In the commodities market, an indicator that many investors find useful is the Baltic freight index – a gauge of freight costs for dry commodities like iron ore, coal and wheat. And the recent trends are quite sobering. Over the past month the Baltic Dry index has plunged by 51 per cent, hitting the lowest levels in three-years. While the fall over the short-term has been dramatic, it pales when comparing the medium term performance. The Baltic Dry index hit a record high of 11,793 in May 2008 and now stands at just 926.
In part, sea freight rates have fallen because there is a surplus of vessels. Clearly back in 2008 the world was crying out for more ships to be built, but the new production has come on at a time of softer demand. Not only has the European Debt Crisis led to a downturn in global trade, but the engineered slowdown in the Chinese economy and weather disturbances have also put downward pressure on freight rates.
Freight rates on the larger Capesize vessels that transport iron ore and coal have fallen even more sharply, down by 56 per cent since the middle of December.
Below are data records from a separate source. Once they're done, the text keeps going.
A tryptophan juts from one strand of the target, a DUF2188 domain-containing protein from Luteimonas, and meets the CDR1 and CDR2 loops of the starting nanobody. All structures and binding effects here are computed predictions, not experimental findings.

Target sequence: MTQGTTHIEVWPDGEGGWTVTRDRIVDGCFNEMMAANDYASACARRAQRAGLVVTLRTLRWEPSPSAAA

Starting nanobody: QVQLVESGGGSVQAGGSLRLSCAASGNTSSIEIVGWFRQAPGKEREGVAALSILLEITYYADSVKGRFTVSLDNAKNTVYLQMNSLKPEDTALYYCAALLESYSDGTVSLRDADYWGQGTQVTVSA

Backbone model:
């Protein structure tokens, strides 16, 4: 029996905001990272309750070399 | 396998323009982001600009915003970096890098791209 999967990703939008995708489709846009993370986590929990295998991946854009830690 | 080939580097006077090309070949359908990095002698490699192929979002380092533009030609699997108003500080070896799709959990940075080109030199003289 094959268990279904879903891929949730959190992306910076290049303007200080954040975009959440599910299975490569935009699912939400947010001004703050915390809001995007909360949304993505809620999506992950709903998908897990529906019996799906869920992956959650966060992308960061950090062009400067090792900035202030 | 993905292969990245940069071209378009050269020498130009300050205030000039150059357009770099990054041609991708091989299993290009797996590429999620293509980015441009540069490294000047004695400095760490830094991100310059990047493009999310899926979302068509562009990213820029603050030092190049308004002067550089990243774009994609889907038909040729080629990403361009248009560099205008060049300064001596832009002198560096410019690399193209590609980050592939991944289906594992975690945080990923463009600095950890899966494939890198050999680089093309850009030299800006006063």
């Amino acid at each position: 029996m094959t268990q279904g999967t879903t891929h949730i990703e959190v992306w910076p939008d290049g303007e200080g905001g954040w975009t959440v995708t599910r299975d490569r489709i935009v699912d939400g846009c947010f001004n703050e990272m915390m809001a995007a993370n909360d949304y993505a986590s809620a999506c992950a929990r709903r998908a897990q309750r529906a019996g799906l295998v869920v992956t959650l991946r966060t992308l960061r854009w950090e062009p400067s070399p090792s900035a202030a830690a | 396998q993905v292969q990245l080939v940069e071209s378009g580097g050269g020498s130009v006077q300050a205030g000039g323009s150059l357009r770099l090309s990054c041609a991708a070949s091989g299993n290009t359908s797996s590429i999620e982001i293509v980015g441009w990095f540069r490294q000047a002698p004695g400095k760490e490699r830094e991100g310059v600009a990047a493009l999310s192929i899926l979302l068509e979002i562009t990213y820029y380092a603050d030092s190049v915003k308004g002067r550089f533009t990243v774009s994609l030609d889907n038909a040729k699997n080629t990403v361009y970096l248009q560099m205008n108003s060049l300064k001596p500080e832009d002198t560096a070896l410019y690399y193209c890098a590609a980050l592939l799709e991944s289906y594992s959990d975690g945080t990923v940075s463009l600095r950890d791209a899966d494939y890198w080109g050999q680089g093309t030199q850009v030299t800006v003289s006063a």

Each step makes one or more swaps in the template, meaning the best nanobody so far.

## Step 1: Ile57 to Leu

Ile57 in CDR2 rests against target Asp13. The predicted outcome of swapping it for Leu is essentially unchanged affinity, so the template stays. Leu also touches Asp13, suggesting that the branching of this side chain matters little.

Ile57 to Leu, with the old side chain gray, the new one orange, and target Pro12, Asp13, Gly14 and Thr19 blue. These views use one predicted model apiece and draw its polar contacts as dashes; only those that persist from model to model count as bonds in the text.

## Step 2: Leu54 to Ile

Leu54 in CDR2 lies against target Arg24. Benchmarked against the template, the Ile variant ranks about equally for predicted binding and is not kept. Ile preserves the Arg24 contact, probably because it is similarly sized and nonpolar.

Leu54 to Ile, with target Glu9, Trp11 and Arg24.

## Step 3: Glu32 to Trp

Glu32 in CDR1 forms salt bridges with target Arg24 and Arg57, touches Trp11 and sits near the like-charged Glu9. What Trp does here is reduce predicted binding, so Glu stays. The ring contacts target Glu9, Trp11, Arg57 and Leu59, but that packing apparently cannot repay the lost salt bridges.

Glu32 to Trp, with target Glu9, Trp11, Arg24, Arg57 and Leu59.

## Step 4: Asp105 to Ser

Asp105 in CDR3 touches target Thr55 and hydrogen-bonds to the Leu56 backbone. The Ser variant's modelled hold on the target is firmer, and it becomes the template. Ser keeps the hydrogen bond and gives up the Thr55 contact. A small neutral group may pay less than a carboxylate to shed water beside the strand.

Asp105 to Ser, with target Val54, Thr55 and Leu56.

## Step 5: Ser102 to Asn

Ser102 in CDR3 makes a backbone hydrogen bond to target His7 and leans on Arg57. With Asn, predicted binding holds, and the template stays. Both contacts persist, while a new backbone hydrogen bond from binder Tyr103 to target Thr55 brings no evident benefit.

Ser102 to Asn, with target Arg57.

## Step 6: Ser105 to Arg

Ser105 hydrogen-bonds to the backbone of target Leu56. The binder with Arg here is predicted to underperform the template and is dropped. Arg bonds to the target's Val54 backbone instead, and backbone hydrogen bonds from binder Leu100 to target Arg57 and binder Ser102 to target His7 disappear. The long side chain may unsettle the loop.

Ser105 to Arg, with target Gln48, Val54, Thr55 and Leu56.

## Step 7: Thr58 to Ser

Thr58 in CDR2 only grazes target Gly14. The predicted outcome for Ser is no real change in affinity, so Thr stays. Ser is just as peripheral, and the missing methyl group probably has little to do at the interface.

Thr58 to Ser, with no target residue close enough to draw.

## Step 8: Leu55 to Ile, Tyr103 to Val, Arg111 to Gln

But the lower freight rates could actually prove positive for Australia's coal and iron ore exporters, encouraging greater purchases by Asian buyers, especially if central banks continue to ease monetary policy.
Traders are almost convinced that the cash rate will be cut again in February. Clearly much depends on the coming week's inflation data but currently financial markets have priced in an 87 per cent chance that rates will be cut 25 basis points on February 7. Another 25 basis point rate cut is fully priced in over the next six months.
Craig James is chief economist at CommSec.